_What you need to do_:
Which lines below mention "helical"? Pick each one out.

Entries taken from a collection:
>>>>
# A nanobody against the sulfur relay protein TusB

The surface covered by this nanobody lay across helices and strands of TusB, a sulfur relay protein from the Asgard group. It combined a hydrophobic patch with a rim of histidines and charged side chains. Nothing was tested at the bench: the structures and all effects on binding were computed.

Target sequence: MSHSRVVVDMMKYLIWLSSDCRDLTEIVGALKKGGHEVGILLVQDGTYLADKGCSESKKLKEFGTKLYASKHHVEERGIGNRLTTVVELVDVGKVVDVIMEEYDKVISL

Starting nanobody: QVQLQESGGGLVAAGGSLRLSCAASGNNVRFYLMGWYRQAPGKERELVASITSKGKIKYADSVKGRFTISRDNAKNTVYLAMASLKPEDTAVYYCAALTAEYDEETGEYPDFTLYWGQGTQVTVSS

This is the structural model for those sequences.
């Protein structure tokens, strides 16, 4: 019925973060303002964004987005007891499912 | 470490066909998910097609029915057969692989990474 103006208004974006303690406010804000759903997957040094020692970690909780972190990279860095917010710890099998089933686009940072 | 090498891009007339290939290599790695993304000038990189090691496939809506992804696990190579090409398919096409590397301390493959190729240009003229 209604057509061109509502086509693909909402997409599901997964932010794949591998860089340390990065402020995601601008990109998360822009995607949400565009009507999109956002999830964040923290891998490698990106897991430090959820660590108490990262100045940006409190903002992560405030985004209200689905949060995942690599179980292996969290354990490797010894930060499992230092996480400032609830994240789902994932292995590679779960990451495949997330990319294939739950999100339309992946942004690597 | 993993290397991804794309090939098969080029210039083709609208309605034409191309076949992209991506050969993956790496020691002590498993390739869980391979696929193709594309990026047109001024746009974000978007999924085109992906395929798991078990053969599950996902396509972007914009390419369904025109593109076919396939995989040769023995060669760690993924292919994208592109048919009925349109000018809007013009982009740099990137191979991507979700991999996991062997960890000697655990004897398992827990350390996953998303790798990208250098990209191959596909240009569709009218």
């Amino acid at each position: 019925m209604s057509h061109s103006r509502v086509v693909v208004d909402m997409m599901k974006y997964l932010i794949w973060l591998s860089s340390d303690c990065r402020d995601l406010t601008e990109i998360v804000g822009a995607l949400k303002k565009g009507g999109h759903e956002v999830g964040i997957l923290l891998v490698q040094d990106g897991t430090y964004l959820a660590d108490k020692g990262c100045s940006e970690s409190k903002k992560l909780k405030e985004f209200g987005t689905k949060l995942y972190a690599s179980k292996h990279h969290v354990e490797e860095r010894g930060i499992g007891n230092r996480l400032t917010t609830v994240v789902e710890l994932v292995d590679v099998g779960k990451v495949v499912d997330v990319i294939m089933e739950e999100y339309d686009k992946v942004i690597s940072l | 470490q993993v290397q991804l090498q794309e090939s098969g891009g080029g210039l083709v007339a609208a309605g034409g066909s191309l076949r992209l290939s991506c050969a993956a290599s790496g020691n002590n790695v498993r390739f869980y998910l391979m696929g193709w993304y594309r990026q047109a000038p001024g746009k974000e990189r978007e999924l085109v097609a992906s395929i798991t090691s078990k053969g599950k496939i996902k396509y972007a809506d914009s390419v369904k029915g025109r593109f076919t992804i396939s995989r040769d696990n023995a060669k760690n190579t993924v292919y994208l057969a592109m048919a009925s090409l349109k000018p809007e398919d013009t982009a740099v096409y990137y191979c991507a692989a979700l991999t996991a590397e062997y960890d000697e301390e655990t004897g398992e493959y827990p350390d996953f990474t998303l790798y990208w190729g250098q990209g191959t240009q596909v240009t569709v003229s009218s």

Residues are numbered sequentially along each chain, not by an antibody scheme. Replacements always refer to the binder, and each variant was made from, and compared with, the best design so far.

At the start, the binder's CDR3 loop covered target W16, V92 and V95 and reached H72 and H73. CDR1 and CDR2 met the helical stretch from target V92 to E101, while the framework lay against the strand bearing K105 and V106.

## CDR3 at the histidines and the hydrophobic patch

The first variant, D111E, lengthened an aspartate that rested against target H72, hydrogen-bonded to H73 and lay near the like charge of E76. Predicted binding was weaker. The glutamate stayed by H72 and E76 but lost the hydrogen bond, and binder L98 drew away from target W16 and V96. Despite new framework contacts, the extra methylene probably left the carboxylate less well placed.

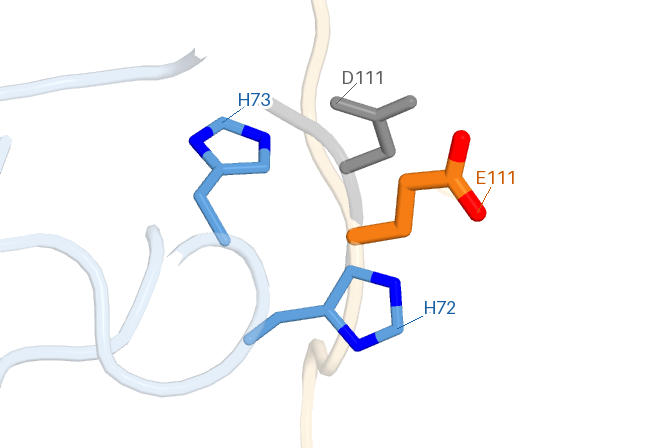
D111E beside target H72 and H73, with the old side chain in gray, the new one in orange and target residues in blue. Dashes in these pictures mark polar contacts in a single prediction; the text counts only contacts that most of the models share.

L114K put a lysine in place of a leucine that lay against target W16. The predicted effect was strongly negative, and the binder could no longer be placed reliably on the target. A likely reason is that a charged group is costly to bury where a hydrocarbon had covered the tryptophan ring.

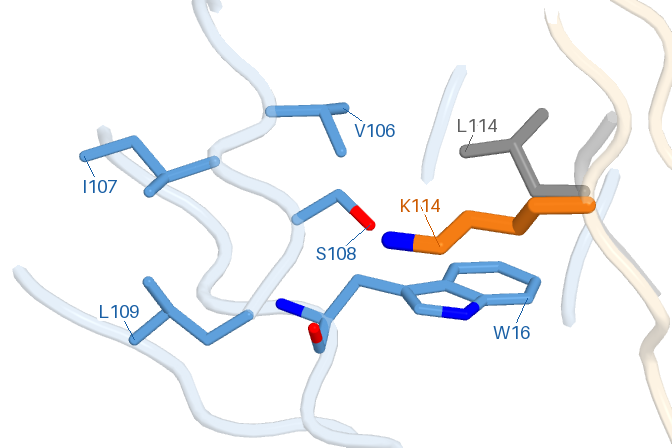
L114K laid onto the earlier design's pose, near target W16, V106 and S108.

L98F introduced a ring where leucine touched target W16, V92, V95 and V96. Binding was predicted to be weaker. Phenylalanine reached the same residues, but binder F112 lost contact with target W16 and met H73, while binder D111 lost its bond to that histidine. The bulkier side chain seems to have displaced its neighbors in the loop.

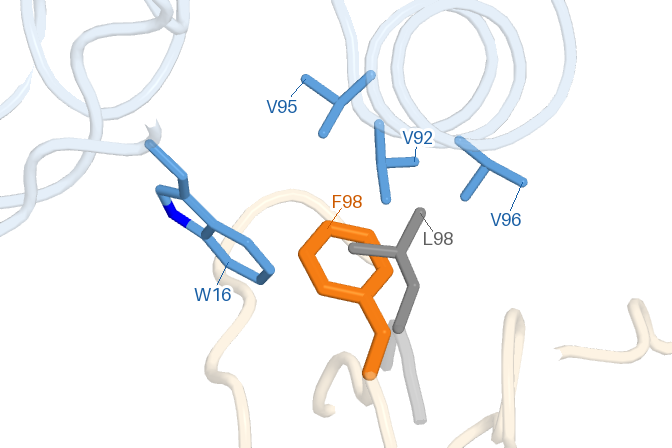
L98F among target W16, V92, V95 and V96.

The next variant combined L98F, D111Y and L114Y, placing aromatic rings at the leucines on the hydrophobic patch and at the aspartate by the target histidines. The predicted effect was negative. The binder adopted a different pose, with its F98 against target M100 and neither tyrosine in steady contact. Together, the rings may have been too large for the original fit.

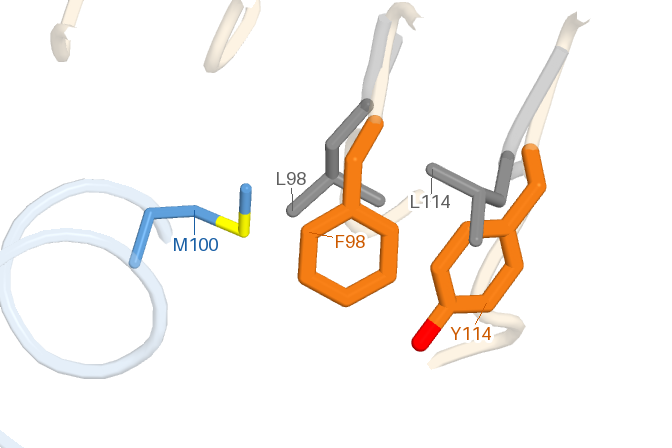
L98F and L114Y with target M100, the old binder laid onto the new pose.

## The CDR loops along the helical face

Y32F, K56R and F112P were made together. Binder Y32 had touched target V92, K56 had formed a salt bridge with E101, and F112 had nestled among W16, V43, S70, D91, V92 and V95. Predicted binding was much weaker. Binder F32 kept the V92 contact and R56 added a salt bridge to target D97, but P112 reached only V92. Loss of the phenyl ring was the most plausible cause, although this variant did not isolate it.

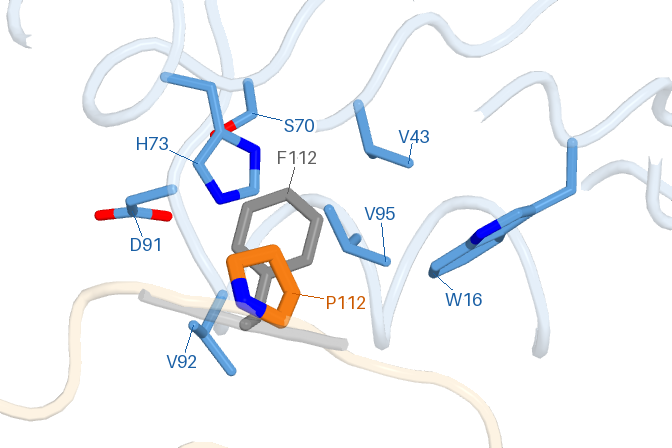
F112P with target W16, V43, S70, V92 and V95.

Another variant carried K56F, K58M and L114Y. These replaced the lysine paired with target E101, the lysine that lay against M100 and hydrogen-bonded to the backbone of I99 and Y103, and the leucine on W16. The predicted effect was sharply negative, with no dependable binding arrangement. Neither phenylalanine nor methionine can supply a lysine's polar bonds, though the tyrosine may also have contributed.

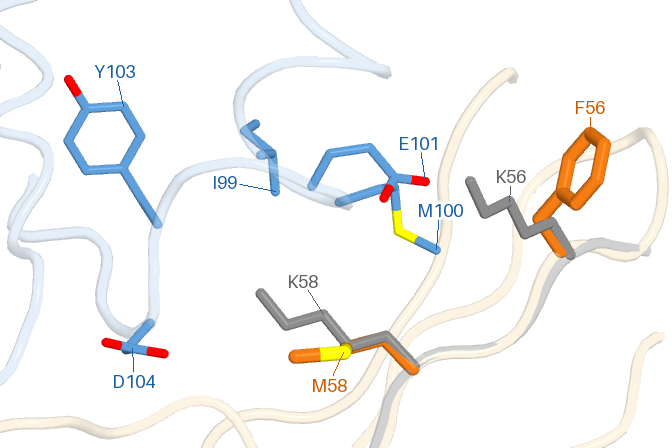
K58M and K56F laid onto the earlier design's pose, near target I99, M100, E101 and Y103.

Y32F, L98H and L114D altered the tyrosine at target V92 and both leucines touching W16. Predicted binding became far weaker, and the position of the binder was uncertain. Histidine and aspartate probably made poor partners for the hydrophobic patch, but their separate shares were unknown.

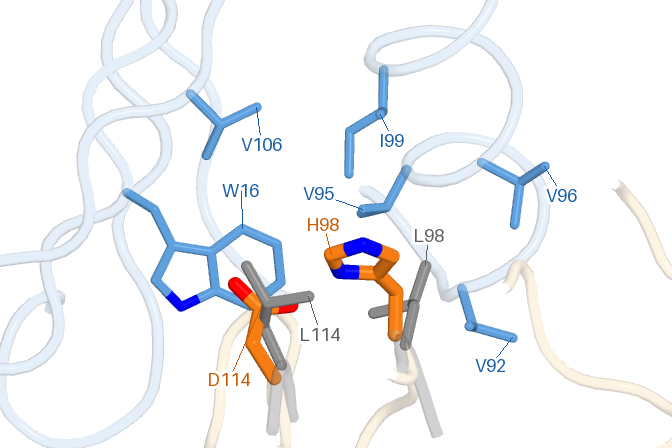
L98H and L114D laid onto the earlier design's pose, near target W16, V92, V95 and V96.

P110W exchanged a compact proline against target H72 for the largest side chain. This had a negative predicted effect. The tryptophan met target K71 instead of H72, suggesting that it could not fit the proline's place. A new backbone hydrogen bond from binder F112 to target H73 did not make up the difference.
<<<<
>>>>
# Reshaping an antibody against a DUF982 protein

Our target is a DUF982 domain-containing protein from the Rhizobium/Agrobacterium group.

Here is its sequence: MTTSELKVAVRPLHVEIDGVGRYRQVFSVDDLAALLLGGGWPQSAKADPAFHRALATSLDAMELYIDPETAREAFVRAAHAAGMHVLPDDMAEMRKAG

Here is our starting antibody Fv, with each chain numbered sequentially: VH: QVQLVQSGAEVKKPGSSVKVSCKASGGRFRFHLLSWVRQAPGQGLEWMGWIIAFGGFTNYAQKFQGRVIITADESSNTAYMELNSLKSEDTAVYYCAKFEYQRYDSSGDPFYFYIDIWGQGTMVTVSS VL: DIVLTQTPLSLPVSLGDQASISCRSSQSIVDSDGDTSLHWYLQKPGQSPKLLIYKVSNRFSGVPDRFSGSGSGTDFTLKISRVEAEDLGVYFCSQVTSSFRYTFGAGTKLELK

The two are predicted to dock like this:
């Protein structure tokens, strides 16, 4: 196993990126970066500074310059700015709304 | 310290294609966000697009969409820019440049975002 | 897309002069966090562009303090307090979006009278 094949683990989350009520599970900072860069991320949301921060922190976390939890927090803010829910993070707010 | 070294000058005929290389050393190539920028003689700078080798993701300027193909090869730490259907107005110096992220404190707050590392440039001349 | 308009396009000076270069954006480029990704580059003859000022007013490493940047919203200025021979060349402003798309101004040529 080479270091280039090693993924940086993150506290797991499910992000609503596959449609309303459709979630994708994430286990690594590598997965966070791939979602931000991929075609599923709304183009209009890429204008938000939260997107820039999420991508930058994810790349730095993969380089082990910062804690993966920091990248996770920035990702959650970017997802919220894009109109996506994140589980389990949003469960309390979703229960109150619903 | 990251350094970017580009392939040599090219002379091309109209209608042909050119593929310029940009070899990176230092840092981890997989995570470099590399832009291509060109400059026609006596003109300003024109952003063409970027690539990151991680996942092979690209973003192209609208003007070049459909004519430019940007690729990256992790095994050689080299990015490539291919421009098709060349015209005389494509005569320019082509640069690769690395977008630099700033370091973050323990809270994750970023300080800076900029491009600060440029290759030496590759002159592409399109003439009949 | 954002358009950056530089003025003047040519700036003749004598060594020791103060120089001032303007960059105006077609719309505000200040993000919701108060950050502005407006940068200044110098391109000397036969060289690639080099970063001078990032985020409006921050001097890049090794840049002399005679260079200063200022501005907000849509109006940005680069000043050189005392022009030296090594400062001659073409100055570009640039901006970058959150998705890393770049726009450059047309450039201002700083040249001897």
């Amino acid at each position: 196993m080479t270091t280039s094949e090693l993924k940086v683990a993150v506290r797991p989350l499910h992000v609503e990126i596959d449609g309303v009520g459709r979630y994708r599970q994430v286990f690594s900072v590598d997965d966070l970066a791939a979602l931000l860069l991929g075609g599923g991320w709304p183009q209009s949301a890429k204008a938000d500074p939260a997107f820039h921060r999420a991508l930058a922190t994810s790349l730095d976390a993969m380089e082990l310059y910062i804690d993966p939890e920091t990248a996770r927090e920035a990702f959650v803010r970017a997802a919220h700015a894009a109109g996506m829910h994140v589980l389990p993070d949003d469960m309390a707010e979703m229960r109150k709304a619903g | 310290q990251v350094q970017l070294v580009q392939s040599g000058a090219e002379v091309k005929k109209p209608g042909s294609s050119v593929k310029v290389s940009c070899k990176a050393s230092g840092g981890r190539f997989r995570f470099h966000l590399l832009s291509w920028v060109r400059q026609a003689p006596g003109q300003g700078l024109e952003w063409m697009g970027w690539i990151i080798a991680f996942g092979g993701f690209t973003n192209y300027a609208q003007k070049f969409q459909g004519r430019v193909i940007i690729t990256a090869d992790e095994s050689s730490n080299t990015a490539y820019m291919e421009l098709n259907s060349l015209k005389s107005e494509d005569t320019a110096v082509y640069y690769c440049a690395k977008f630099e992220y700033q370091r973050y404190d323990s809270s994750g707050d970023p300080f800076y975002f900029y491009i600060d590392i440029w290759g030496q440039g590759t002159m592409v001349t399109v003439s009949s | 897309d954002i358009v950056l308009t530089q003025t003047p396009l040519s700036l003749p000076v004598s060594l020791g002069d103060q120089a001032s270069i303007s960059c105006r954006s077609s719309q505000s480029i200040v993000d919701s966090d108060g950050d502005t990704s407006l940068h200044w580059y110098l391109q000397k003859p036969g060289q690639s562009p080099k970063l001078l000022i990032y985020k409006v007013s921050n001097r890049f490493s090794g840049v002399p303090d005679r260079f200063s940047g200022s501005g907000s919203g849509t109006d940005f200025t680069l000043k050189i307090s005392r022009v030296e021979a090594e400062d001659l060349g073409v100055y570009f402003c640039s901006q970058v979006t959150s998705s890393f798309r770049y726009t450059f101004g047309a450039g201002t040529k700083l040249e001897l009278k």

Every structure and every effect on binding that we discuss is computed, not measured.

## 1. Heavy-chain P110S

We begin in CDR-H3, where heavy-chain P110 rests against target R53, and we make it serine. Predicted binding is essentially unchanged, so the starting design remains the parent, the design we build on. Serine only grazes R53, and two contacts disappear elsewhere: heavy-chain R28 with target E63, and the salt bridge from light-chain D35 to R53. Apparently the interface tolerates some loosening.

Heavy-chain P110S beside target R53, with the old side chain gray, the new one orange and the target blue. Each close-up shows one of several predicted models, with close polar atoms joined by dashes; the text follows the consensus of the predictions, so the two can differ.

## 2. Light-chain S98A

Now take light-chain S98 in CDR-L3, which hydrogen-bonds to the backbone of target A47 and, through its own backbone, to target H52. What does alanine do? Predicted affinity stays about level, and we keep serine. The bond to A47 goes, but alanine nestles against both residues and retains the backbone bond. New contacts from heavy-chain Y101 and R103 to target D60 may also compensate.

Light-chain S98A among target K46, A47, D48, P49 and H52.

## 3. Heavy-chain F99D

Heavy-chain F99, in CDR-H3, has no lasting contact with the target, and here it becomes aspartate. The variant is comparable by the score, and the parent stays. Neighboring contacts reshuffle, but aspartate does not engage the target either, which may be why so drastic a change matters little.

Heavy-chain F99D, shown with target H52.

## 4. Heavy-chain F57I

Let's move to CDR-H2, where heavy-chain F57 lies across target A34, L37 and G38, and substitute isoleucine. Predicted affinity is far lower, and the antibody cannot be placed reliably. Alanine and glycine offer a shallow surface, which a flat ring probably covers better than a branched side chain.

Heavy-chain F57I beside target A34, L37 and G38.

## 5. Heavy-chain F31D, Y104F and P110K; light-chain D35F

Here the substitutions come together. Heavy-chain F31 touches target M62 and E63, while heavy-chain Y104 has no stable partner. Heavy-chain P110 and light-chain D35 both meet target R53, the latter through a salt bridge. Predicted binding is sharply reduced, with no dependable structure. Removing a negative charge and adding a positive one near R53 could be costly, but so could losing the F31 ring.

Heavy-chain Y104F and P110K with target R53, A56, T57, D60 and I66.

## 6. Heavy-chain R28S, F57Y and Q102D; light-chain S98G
<<<<
_Solution for this task_:
At the start, the binder's CDR3 loop covered target W16, V92 and V95 and reached H72 and H73. CDR1 and CDR2 met the helical stretch from target V92 to E101, while the framework lay against the strand bearing K105 and V106.
## The CDR loops along the helical face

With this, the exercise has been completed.